In all articles about fBm this formula of variance is given as the definition:
$$ Cov\big[B_H(t),B_H(s)\big] = \frac{1}{2}\big(|t|^{2H}+|s|^{2H}-|t-s|^{2H}\big).$$
However, nowhere I could find the derivation of it from the original fBm formula:
$$B_H(t) = \frac{1}{\Gamma(H+1/2)}\int_{0}^{t}(t-s)^{H-1/2}dB(s).$$
Could you help me to derive it or give a link where it can be found?
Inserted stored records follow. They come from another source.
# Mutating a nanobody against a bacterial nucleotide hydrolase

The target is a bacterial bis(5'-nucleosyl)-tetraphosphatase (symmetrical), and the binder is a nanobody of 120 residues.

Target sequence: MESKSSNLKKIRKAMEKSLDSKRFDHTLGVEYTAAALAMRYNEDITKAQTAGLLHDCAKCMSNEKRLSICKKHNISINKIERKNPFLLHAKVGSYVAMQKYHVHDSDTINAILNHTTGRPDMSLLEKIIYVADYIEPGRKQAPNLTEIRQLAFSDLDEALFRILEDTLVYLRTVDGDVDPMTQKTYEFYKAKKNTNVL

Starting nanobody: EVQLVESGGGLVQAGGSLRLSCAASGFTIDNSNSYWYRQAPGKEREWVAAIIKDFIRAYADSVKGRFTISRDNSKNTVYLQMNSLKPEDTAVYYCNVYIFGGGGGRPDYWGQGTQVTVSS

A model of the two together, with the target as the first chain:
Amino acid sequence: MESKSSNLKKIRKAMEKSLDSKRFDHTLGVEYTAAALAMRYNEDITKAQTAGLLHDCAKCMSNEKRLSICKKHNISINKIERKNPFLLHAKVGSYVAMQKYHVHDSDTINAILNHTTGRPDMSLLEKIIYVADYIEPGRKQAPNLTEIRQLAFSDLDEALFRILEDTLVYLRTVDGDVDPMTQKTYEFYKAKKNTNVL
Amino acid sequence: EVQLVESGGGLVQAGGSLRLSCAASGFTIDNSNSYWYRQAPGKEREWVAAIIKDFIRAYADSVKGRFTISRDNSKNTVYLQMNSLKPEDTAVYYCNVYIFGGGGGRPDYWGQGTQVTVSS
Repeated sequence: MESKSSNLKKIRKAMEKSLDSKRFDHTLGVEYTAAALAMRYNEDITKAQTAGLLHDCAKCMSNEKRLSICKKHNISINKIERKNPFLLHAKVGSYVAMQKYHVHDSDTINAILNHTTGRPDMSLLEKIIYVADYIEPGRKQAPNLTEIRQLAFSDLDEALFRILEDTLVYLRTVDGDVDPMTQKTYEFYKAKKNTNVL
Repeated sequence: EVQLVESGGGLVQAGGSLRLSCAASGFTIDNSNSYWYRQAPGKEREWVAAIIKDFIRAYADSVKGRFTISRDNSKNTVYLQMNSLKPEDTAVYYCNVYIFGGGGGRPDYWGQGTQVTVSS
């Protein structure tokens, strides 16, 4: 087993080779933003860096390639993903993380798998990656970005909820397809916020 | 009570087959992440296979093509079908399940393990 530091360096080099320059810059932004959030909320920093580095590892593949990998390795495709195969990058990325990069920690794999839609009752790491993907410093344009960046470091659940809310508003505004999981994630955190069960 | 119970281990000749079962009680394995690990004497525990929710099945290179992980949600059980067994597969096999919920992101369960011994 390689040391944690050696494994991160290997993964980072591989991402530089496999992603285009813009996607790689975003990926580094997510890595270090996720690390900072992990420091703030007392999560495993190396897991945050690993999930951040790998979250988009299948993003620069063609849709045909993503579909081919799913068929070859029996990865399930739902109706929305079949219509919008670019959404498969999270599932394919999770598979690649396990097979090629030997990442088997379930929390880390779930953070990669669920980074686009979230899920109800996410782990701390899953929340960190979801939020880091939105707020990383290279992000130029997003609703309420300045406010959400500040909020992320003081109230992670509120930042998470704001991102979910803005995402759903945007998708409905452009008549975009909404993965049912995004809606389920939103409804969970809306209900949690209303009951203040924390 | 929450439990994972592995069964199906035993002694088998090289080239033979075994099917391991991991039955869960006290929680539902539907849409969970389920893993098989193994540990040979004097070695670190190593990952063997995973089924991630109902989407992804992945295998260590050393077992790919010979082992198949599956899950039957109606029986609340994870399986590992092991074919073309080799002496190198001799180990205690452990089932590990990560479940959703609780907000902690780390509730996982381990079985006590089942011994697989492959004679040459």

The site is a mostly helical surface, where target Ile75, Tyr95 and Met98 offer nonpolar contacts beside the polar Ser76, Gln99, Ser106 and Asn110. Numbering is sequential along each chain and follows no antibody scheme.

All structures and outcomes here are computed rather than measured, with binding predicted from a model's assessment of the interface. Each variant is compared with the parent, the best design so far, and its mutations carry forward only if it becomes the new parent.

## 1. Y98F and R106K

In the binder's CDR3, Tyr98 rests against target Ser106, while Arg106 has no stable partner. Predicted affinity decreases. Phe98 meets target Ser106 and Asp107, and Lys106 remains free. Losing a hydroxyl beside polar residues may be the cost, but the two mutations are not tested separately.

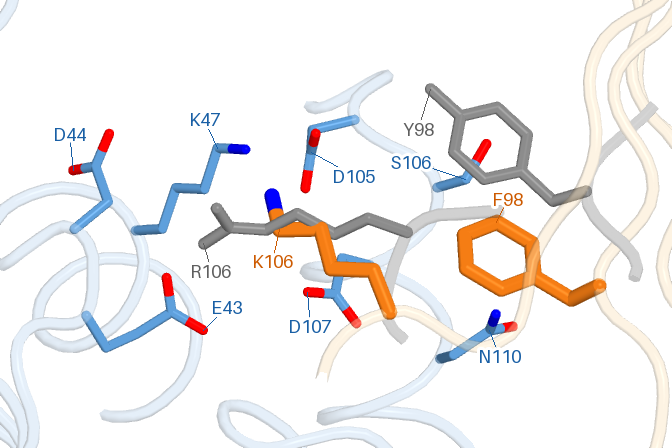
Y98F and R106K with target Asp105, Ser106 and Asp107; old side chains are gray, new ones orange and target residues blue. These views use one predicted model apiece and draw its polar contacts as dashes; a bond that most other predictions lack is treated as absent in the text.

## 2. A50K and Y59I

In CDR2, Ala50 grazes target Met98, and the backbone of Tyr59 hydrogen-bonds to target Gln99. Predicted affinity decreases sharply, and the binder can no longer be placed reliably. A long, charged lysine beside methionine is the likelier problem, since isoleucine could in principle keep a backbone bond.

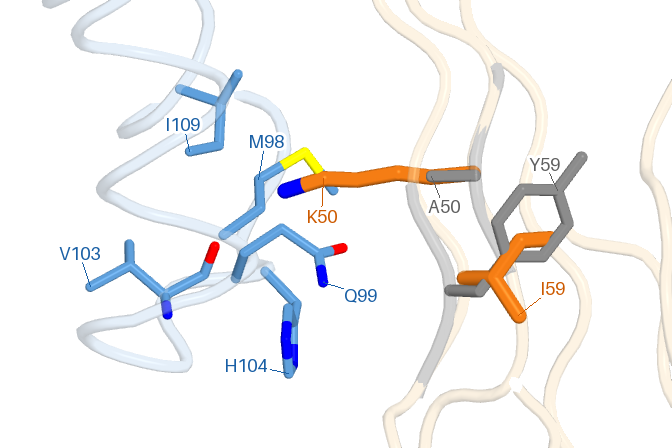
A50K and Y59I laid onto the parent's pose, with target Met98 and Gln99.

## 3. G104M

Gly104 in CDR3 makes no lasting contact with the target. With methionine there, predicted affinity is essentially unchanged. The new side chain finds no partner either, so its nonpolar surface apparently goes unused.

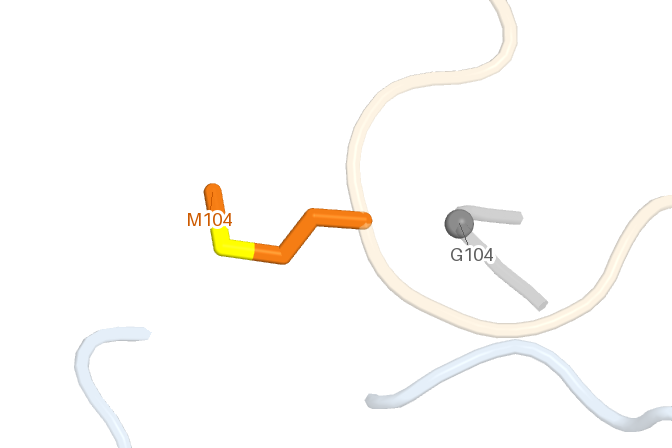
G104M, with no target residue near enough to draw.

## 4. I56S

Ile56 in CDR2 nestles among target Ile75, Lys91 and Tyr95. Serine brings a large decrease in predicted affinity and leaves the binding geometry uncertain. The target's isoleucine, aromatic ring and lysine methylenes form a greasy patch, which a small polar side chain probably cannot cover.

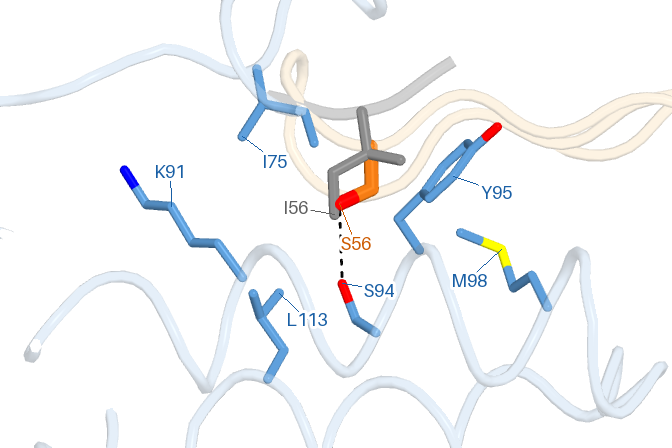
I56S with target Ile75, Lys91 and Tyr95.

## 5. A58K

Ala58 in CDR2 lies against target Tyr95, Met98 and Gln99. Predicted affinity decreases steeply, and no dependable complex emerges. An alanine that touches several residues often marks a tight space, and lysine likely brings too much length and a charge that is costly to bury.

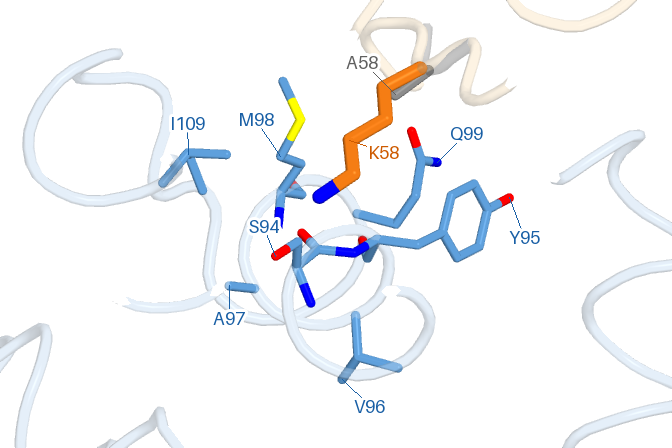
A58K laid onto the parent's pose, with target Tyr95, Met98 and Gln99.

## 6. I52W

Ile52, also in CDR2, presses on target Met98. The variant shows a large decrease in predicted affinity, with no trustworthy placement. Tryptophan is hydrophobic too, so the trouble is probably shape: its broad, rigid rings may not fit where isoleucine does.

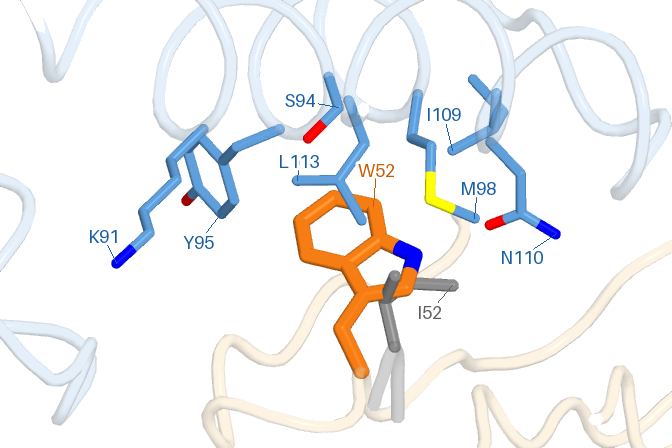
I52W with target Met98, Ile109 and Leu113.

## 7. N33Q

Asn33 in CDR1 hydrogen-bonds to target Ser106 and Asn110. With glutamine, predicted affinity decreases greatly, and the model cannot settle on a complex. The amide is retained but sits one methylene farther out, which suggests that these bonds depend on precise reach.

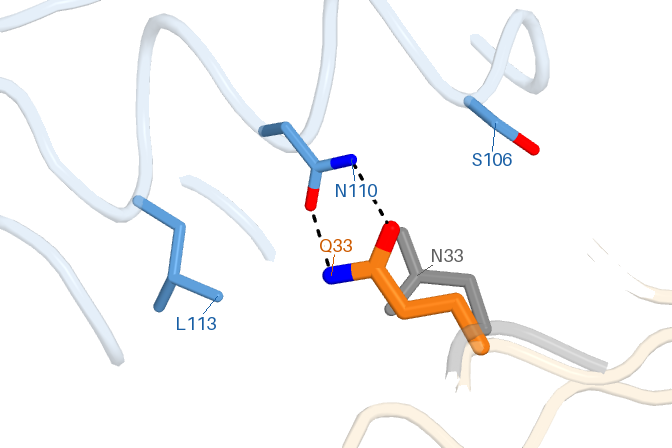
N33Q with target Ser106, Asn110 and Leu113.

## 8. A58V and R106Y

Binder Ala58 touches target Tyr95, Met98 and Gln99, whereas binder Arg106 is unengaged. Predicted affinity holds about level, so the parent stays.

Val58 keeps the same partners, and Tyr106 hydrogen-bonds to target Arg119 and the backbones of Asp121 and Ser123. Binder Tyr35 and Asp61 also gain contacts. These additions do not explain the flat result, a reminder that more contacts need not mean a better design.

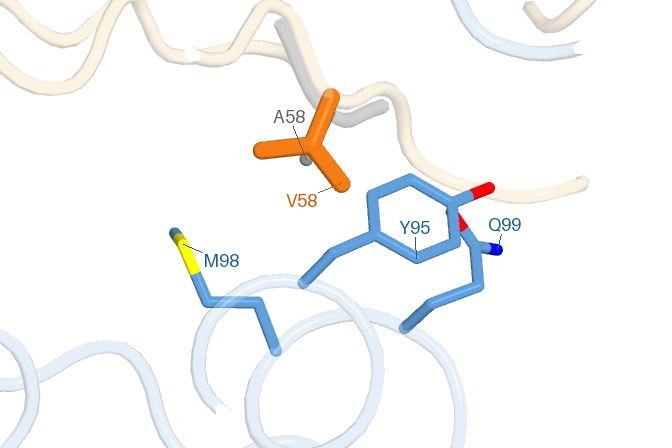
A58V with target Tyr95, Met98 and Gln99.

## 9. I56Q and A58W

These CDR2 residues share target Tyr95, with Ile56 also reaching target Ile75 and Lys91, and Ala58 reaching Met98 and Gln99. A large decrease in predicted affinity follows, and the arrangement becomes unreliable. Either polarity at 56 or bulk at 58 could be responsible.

The fBm with the Hurst parameter $H\in (0,1)$, $B_{t}^{H}$ for $t\in \mathbb{% R}$, is a zero mean Gaussian process with covariance \begin{equation*} \mathbb{E}(B_{t}^{H}B_{s}^{H})=R_{H}(s,t)=\frac{1}{2}\left( |t|^{2H}+|s|^{2H}-|t-s|^{2H}\right) \,. \label{cov} \end{equation*}
For $t>0$, it has the following integral representation: \begin{equation*} B_{t}^{H}=\frac{1}{c_{H}}\left\{ \int_{-\infty }^{0}\left[ (t-u)^{H-1/2}-(-u)^{H-1/2}\right] dW_{u}+\int_{0}^{t}(t-u)^{H-1/2}dW_{u}% \right\} , \label{mand} \end{equation*} where $W_{t}$ is a standard Brownian motion, and $c_{H}=\Gamma(H+1/2)$.
For details, please see Robinso or Davidson.